== EXTRACTED DATA

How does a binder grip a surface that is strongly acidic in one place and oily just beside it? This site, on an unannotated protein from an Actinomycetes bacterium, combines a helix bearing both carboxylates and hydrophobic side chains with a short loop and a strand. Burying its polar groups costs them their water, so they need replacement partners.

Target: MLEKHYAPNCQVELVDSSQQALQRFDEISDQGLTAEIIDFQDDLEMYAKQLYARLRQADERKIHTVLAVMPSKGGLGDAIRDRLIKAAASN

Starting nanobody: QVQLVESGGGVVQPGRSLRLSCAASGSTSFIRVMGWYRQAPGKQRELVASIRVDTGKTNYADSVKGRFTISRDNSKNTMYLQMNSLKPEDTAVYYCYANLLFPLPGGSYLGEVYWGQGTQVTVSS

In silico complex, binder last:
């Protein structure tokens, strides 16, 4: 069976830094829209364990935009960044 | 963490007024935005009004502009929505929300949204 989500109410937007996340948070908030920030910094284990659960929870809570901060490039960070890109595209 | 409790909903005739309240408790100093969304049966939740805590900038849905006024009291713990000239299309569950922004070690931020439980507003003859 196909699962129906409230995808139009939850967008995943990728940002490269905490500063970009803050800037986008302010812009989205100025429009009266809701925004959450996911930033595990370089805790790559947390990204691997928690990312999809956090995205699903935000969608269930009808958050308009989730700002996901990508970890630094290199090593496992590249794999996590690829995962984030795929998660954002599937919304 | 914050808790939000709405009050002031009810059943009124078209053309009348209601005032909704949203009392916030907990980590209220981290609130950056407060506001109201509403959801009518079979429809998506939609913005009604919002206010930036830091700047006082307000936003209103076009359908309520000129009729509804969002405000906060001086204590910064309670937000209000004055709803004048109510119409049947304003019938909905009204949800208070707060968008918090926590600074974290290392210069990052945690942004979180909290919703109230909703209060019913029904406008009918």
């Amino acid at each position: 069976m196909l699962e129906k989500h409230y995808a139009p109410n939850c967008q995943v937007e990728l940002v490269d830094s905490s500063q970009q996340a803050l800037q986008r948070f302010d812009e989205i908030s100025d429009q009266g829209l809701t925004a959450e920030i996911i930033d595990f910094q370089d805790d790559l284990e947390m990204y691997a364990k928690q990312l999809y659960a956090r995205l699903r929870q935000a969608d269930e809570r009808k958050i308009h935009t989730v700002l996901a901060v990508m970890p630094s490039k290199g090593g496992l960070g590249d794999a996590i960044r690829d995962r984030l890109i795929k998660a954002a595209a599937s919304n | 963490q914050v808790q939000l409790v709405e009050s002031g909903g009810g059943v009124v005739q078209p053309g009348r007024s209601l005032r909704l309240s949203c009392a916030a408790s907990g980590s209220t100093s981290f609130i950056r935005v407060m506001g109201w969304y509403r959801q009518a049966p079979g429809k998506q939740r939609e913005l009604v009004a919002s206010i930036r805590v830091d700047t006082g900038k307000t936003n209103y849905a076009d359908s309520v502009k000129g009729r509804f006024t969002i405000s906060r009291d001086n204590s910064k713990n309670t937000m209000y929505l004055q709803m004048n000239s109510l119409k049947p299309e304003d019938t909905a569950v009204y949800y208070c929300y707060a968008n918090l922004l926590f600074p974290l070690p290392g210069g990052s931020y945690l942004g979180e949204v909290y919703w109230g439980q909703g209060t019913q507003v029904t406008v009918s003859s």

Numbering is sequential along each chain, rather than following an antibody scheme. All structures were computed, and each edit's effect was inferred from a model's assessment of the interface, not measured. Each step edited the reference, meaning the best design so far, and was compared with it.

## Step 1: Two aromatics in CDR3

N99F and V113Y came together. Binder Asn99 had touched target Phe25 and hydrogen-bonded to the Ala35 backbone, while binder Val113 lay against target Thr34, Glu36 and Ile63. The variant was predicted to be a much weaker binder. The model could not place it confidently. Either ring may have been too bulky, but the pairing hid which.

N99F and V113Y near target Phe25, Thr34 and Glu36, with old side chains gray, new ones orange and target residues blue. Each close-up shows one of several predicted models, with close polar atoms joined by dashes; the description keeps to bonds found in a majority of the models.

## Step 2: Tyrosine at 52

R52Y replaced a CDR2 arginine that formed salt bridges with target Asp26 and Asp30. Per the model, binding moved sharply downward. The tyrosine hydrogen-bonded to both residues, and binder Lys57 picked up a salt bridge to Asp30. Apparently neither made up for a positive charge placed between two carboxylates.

====
== EXTRACTED DATA

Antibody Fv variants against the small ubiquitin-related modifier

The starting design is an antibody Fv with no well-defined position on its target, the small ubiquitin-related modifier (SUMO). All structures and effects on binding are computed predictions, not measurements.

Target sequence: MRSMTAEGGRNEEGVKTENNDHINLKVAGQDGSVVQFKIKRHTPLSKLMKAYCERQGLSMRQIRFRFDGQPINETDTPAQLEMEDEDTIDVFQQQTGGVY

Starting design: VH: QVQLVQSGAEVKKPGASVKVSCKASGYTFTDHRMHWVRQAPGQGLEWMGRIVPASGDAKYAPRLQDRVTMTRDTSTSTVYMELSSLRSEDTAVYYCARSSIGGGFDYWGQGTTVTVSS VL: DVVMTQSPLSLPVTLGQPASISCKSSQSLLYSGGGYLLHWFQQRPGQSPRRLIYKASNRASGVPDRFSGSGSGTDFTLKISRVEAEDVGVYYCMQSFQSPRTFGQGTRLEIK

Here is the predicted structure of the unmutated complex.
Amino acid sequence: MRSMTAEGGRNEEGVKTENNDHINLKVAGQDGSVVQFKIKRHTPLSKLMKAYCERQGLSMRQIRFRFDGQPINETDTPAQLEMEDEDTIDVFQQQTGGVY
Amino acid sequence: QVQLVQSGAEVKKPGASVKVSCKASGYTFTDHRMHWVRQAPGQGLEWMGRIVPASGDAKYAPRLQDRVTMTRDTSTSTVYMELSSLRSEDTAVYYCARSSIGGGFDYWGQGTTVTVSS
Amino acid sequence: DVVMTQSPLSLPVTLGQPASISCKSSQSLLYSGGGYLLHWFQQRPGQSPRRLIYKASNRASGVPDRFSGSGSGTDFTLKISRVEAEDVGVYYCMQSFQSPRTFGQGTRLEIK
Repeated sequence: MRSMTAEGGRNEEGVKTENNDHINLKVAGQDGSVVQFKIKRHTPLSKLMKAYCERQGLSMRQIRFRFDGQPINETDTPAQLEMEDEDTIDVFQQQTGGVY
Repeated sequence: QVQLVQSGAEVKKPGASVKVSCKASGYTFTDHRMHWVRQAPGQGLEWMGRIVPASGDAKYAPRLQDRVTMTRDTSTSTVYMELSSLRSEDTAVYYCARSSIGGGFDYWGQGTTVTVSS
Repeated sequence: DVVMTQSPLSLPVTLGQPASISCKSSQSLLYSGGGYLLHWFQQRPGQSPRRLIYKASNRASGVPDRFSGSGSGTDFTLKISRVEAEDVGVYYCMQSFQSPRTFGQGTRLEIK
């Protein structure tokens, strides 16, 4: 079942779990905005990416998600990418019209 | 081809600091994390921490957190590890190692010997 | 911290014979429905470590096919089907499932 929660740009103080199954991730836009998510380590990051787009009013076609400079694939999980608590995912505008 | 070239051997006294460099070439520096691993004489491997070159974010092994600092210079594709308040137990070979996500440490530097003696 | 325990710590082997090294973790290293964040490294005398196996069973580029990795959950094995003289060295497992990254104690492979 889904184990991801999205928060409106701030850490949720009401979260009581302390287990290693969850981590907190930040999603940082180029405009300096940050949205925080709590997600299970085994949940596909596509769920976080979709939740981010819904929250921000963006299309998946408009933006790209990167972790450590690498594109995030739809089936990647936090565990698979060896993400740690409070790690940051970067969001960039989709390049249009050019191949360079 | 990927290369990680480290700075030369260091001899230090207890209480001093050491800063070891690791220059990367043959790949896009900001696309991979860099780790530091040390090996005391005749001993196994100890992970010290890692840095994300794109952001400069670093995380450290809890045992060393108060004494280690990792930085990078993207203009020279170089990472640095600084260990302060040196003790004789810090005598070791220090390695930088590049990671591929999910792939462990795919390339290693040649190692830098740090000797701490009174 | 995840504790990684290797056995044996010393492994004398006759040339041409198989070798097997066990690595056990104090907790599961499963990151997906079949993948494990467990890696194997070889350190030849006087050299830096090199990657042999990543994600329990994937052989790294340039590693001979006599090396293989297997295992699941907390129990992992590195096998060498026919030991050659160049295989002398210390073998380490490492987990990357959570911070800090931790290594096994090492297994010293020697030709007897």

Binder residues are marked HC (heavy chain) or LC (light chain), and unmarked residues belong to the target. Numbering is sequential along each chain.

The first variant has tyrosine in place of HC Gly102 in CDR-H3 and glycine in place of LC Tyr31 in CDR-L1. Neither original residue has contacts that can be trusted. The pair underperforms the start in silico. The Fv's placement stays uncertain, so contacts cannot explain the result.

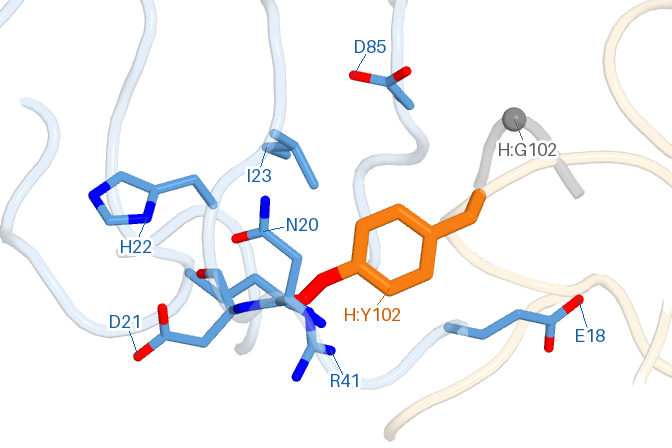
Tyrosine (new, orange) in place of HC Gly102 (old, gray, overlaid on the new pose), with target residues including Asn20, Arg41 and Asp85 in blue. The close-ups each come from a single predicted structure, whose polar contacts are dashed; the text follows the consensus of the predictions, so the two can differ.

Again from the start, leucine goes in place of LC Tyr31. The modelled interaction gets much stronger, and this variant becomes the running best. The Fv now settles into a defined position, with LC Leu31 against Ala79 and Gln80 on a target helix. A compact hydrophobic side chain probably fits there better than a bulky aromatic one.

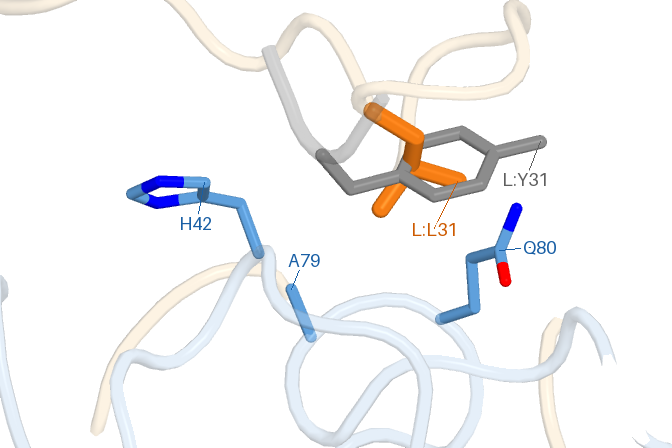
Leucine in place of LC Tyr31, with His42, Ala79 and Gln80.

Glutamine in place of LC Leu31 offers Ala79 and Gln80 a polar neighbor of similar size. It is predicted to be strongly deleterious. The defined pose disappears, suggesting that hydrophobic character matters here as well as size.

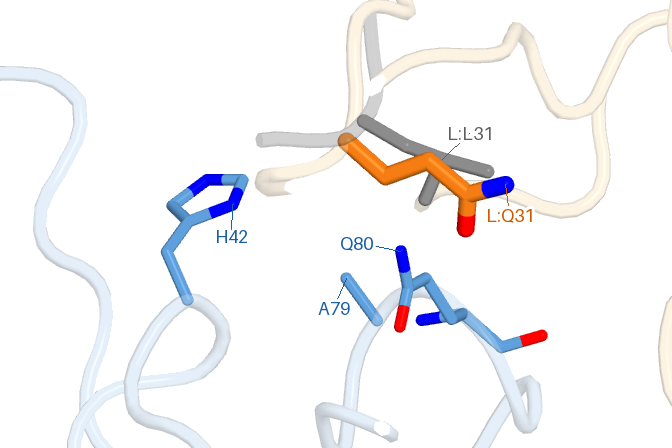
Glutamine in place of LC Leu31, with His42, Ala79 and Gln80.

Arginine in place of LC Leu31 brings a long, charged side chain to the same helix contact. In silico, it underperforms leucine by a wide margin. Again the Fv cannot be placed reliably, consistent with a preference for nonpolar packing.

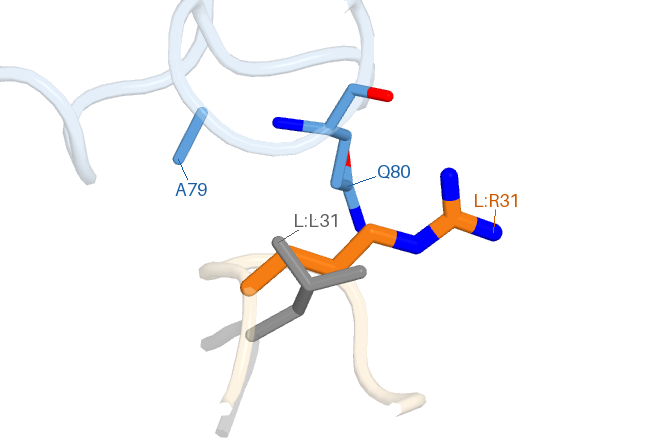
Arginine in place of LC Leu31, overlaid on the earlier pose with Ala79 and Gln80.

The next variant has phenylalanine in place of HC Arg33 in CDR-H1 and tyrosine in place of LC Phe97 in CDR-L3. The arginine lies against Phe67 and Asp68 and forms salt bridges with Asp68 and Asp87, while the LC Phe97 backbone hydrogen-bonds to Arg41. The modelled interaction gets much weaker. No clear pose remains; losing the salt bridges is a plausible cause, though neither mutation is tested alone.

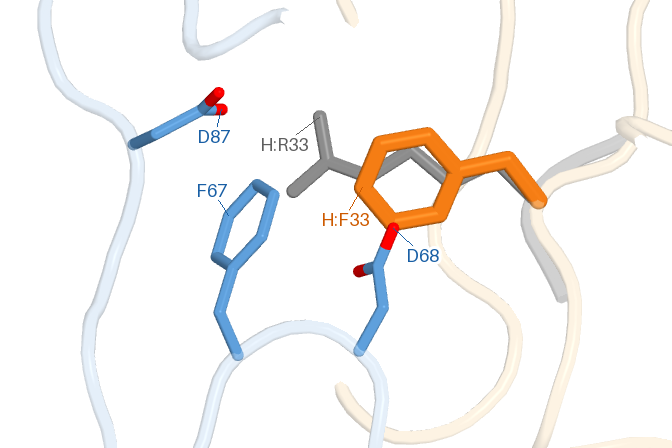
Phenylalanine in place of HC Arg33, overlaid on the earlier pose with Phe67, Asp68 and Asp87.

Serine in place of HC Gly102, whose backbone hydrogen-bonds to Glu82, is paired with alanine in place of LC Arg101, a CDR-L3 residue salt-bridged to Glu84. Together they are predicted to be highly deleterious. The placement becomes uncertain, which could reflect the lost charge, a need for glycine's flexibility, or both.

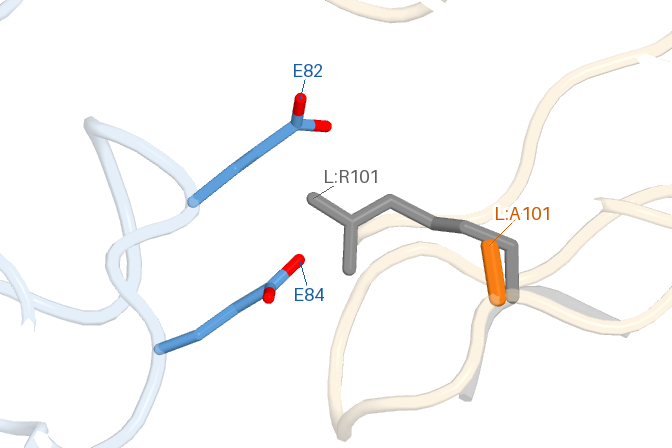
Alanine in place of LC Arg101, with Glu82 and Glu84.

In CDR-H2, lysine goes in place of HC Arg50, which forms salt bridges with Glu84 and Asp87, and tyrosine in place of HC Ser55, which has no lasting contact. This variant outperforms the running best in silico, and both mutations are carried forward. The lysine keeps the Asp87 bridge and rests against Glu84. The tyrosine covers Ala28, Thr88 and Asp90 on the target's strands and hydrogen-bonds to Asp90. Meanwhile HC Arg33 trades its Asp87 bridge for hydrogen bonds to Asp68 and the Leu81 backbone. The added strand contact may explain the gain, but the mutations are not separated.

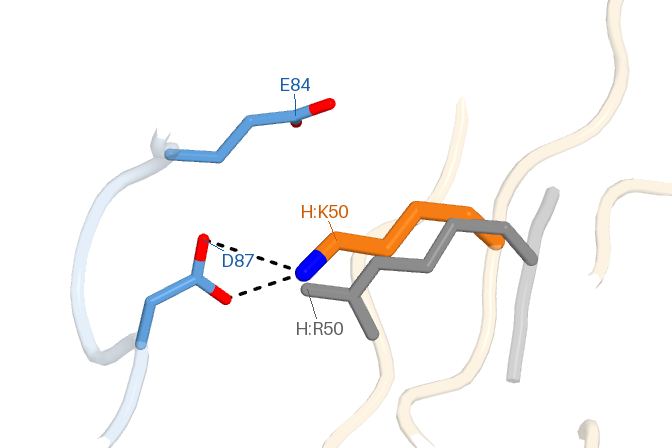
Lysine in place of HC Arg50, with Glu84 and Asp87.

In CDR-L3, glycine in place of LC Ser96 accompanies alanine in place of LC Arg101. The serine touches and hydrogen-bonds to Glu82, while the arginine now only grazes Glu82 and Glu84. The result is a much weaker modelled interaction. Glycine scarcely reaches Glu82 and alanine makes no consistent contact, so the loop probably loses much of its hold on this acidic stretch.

====

HOW TO COMPLETE THIS TASK: Your answer should consist solely of the lines above from the line with "How does a binder" to the line with "16, 4: 069976830094829209364990935009960044", both included, reproduced exactly.

OUTPUT OF THE TASK:
How does a binder grip a surface that is strongly acidic in one place and oily just beside it? This site, on an unannotated protein from an Actinomycetes bacterium, combines a helix bearing both carboxylates and hydrophobic side chains with a short loop and a strand. Burying its polar groups costs them their water, so they need replacement partners.

Target: MLEKHYAPNCQVELVDSSQQALQRFDEISDQGLTAEIIDFQDDLEMYAKQLYARLRQADERKIHTVLAVMPSKGGLGDAIRDRLIKAAASN

Starting nanobody: QVQLVESGGGVVQPGRSLRLSCAASGSTSFIRVMGWYRQAPGKQRELVASIRVDTGKTNYADSVKGRFTISRDNSKNTMYLQMNSLKPEDTAVYYCYANLLFPLPGGSYLGEVYWGQGTQVTVSS

In silico complex, binder last:
């Protein structure tokens, strides 16, 4: 069976830094829209364990935009960044 | 963490007024935005009004502009929505929300949204 989500109410937007996340948070908030920030910094284990659960929870809570901060490039960070890109595209 | 409790909903005739309240408790100093969304049966939740805590900038849905006024009291713990000239299309569950922004070690931020439980507003003859 196909699962129906409230995808139009939850967008995943990728940002490269905490500063970009803050800037986008302010812009989205100025429009009266809701925004959450996911930033595990370089805790790559947390990204691997928690990312999809956090995205699903935000969608269930009808958050308009989730700002996901990508970890630094290199090593496992590249794999996590690829995962984030795929998660954002599937919304 | 914050808790939000709405009050002031009810059943009124078209053309009348209601005032909704949203009392916030907990980590209220981290609130950056407060506001109201509403959801009518079979429809998506939609913005009604919002206010930036830091700047006082307000936003209103076009359908309520000129009729509804969002405000906060001086204590910064309670937000209000004055709803004048109510119409049947304003019938909905009204949800208070707060968008918090926590600074974290290392210069990052945690942004979180909290919703109230909703209060019913029904406008009918």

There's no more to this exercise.